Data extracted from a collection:
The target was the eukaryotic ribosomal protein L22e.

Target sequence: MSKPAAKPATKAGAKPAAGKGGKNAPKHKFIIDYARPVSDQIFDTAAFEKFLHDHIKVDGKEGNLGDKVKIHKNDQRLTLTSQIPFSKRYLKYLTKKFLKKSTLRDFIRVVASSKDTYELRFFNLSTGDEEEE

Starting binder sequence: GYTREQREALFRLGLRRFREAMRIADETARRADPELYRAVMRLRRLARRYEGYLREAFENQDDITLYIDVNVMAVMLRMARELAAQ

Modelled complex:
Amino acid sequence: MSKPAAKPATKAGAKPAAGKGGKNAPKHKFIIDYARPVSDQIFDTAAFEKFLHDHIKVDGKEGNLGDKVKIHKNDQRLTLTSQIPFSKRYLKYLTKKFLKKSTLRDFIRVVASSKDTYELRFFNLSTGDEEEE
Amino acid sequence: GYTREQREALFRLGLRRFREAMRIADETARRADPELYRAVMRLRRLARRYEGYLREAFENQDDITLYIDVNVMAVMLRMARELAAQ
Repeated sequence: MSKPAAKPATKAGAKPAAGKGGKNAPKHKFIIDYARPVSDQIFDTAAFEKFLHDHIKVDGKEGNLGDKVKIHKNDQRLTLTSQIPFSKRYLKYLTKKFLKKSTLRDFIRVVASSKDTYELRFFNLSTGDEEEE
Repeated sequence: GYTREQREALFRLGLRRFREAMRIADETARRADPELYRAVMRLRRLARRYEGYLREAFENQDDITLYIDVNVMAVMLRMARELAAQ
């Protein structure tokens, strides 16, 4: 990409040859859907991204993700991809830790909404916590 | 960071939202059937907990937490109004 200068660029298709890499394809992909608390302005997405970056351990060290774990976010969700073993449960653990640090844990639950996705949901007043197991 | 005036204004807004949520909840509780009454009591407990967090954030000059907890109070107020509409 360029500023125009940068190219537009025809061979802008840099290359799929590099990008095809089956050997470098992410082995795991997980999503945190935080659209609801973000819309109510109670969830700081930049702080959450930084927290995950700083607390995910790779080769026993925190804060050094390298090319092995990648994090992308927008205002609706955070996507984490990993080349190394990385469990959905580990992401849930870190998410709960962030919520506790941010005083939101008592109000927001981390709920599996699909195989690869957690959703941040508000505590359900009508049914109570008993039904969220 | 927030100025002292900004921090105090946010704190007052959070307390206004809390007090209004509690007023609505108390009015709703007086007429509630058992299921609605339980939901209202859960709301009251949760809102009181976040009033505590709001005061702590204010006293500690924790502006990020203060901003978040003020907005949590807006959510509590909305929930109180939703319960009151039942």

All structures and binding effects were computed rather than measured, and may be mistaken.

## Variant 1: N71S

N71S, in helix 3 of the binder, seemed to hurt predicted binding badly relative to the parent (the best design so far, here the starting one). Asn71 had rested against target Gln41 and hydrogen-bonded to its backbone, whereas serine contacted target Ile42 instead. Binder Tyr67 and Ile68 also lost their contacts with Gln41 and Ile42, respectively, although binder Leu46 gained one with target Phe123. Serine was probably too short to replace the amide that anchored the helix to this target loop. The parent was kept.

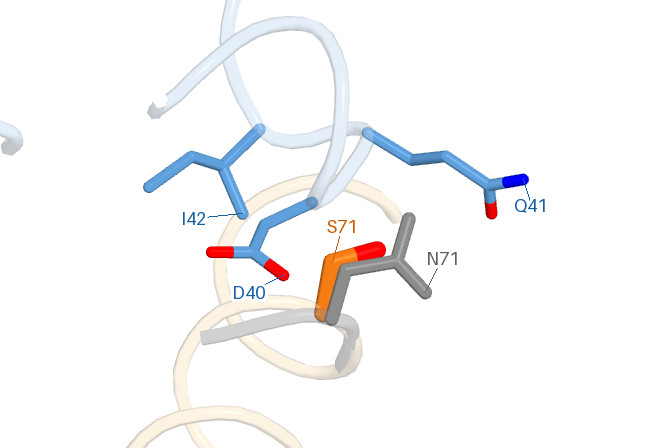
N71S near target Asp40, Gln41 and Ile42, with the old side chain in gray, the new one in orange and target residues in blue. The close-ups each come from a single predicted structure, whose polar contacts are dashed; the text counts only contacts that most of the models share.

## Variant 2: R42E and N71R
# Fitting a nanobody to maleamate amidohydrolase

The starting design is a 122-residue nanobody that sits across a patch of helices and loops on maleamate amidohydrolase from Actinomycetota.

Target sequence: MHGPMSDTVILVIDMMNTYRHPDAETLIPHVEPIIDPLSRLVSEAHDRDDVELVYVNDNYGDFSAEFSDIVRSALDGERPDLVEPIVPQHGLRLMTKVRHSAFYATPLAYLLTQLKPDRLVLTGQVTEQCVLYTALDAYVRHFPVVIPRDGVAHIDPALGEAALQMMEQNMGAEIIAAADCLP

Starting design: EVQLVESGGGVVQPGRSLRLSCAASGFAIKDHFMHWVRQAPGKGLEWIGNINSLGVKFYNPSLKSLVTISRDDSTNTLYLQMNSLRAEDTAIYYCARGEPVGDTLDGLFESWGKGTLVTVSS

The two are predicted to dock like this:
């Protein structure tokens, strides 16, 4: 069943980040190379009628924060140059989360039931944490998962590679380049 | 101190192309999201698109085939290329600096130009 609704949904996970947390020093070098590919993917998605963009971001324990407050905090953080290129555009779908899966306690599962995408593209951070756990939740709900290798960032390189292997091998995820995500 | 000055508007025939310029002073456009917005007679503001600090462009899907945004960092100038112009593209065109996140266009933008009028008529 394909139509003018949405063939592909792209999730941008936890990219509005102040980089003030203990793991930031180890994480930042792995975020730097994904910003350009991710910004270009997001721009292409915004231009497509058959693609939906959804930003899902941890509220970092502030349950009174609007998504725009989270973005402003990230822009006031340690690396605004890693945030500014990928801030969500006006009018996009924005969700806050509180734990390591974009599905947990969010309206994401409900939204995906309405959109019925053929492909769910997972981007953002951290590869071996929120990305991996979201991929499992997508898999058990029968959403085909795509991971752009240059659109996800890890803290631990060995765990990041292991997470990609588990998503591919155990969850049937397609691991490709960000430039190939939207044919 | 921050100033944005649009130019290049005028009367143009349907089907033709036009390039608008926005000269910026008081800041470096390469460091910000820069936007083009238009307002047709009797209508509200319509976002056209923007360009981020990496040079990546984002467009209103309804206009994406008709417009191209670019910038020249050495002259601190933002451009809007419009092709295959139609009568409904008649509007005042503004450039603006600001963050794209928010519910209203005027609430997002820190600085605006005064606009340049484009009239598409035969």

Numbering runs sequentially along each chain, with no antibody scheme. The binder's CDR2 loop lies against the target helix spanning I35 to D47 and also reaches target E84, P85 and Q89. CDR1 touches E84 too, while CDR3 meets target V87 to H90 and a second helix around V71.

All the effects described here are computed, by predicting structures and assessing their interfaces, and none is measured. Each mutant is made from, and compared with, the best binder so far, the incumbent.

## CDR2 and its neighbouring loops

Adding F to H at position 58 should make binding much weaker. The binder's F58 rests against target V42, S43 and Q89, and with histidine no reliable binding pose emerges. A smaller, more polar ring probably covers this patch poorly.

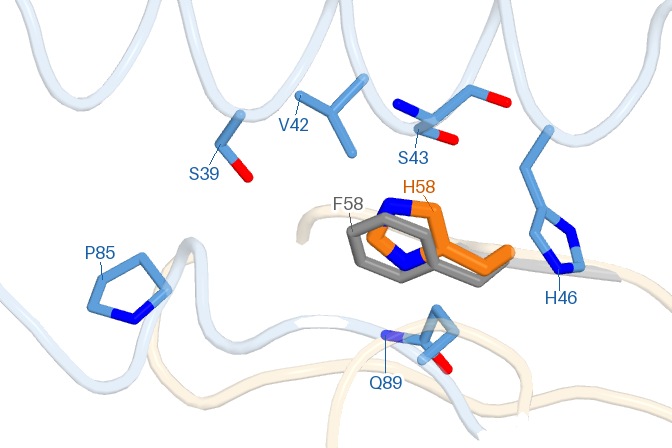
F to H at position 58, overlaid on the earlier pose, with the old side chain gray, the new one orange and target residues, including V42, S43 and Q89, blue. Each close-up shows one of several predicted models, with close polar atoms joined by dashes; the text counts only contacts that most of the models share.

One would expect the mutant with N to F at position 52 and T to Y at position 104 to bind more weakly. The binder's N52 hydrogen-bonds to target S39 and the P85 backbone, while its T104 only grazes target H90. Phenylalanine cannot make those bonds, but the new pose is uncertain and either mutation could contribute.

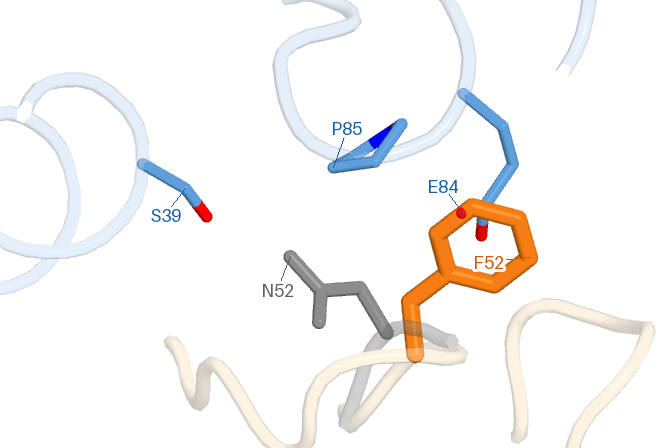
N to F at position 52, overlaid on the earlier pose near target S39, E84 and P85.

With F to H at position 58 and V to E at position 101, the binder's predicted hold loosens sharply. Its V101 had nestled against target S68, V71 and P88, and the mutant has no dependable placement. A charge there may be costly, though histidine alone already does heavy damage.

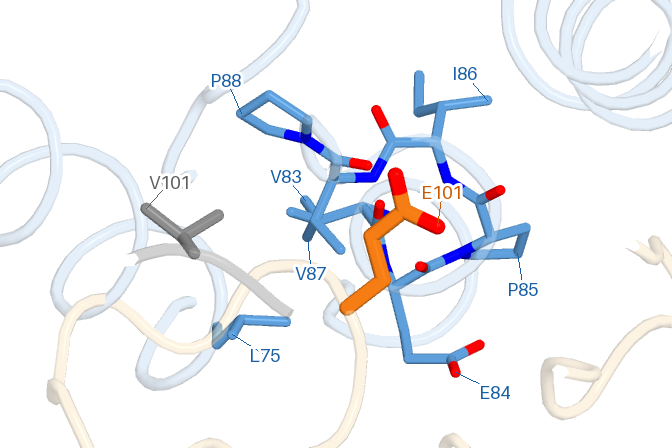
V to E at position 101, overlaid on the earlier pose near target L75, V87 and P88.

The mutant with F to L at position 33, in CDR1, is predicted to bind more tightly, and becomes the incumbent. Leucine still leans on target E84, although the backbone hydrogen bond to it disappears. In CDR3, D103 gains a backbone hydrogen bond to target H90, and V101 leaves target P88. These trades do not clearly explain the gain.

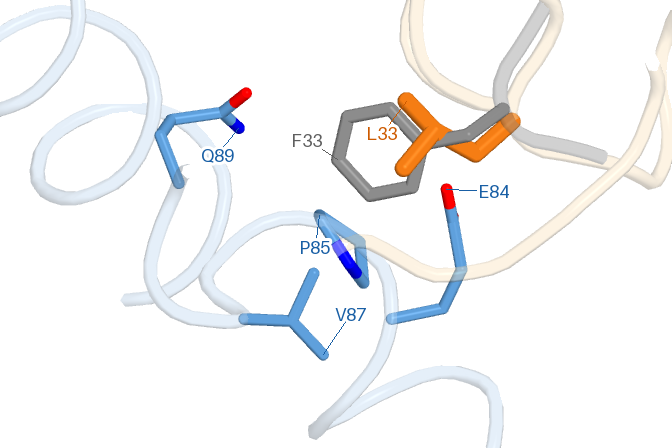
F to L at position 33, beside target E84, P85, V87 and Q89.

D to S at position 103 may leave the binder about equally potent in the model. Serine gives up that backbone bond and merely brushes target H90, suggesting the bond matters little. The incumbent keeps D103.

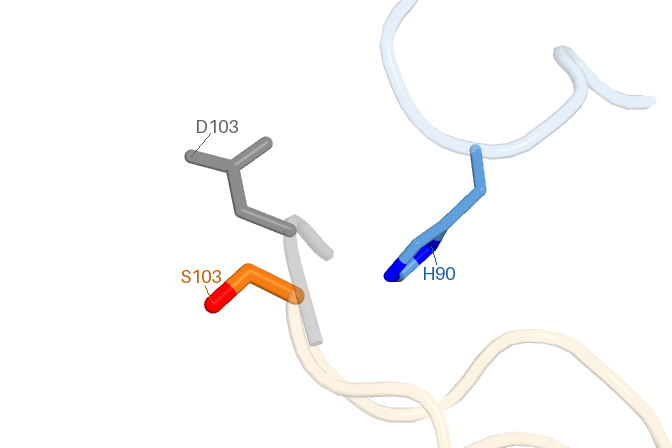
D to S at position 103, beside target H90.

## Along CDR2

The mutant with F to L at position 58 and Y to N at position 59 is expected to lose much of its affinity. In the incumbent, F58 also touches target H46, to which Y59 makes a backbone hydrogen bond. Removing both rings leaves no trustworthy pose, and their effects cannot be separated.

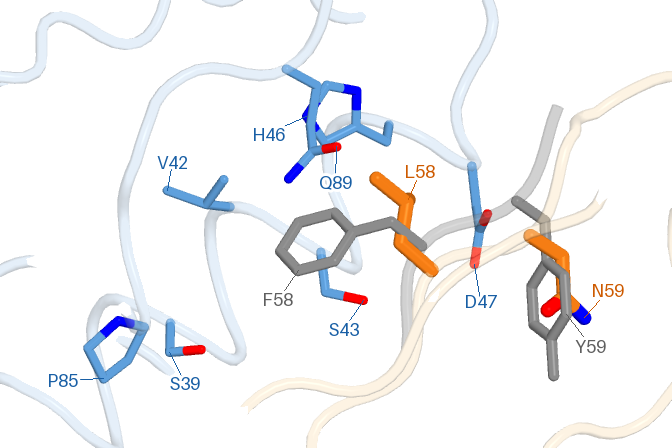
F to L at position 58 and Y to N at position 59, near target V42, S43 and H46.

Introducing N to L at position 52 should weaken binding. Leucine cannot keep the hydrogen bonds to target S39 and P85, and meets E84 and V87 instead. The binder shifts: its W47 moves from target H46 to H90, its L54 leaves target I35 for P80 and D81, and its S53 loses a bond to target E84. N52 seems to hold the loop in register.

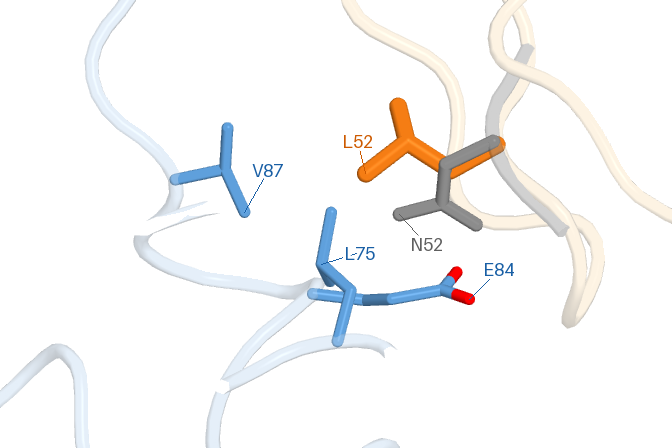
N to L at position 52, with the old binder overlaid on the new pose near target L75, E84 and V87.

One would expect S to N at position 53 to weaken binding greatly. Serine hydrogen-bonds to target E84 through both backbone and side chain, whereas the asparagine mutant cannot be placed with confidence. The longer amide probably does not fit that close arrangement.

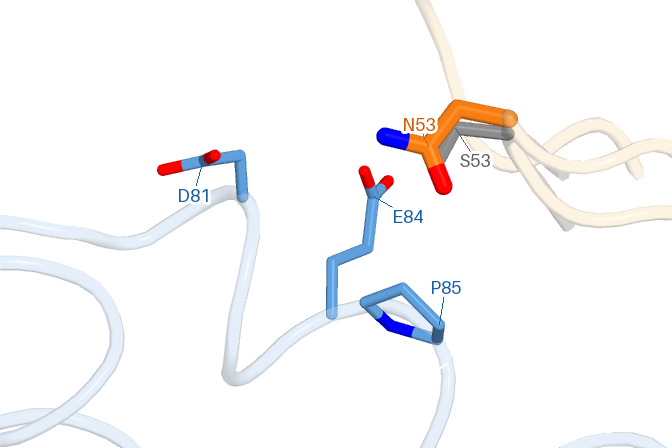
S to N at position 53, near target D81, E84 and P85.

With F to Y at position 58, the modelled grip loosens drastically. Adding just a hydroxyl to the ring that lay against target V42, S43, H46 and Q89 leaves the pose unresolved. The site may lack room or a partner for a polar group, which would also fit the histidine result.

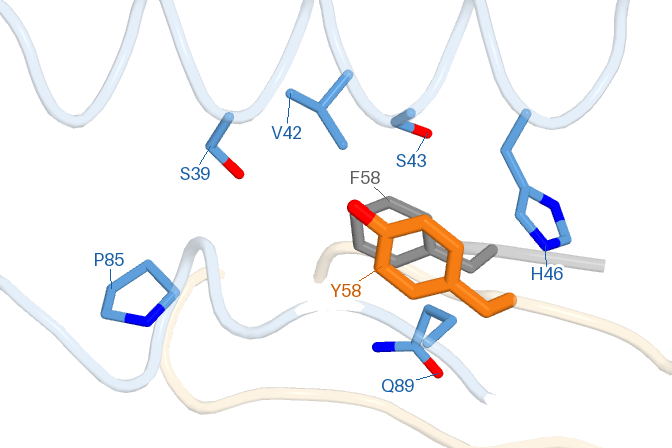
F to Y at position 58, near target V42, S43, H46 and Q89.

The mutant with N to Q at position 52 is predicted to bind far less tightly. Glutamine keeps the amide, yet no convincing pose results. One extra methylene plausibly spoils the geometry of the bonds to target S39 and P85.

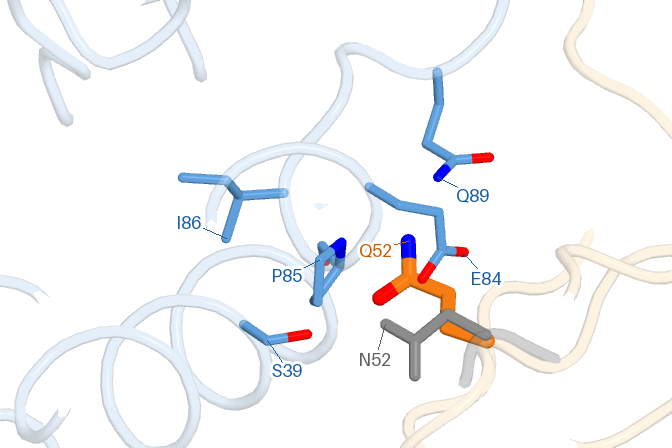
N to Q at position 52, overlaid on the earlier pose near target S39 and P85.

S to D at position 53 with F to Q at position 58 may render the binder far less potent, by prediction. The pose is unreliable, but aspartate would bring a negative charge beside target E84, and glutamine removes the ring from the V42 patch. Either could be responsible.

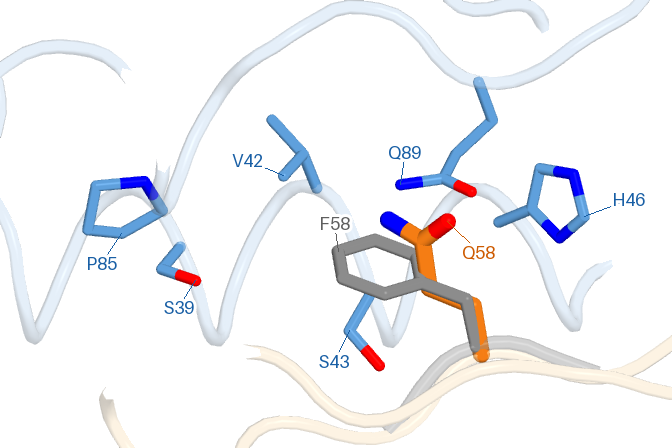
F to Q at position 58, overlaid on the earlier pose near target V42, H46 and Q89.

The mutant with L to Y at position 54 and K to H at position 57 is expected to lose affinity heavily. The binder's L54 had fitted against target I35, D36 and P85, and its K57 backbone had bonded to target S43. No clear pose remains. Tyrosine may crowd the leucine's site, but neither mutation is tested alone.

ACTIVITY>
All lines in the records above with "weaken" need to be found and copied.

EXERCISE SOLUTION>
Introducing N to L at position 52 should weaken binding. Leucine cannot keep the hydrogen bonds to target S39 and P85, and meets E84 and V87 instead. The binder shifts: its W47 moves from target H46 to H90, its L54 leaves target I35 for P80 and D81, and its S53 loses a bond to target E84. N52 seems to hold the loop in register.
One would expect S to N at position 53 to weaken binding greatly. Serine hydrogen-bonds to target E84 through both backbone and side chain, whereas the asparagine mutant cannot be placed with confidence. The longer amide probably does not fit that close arrangement.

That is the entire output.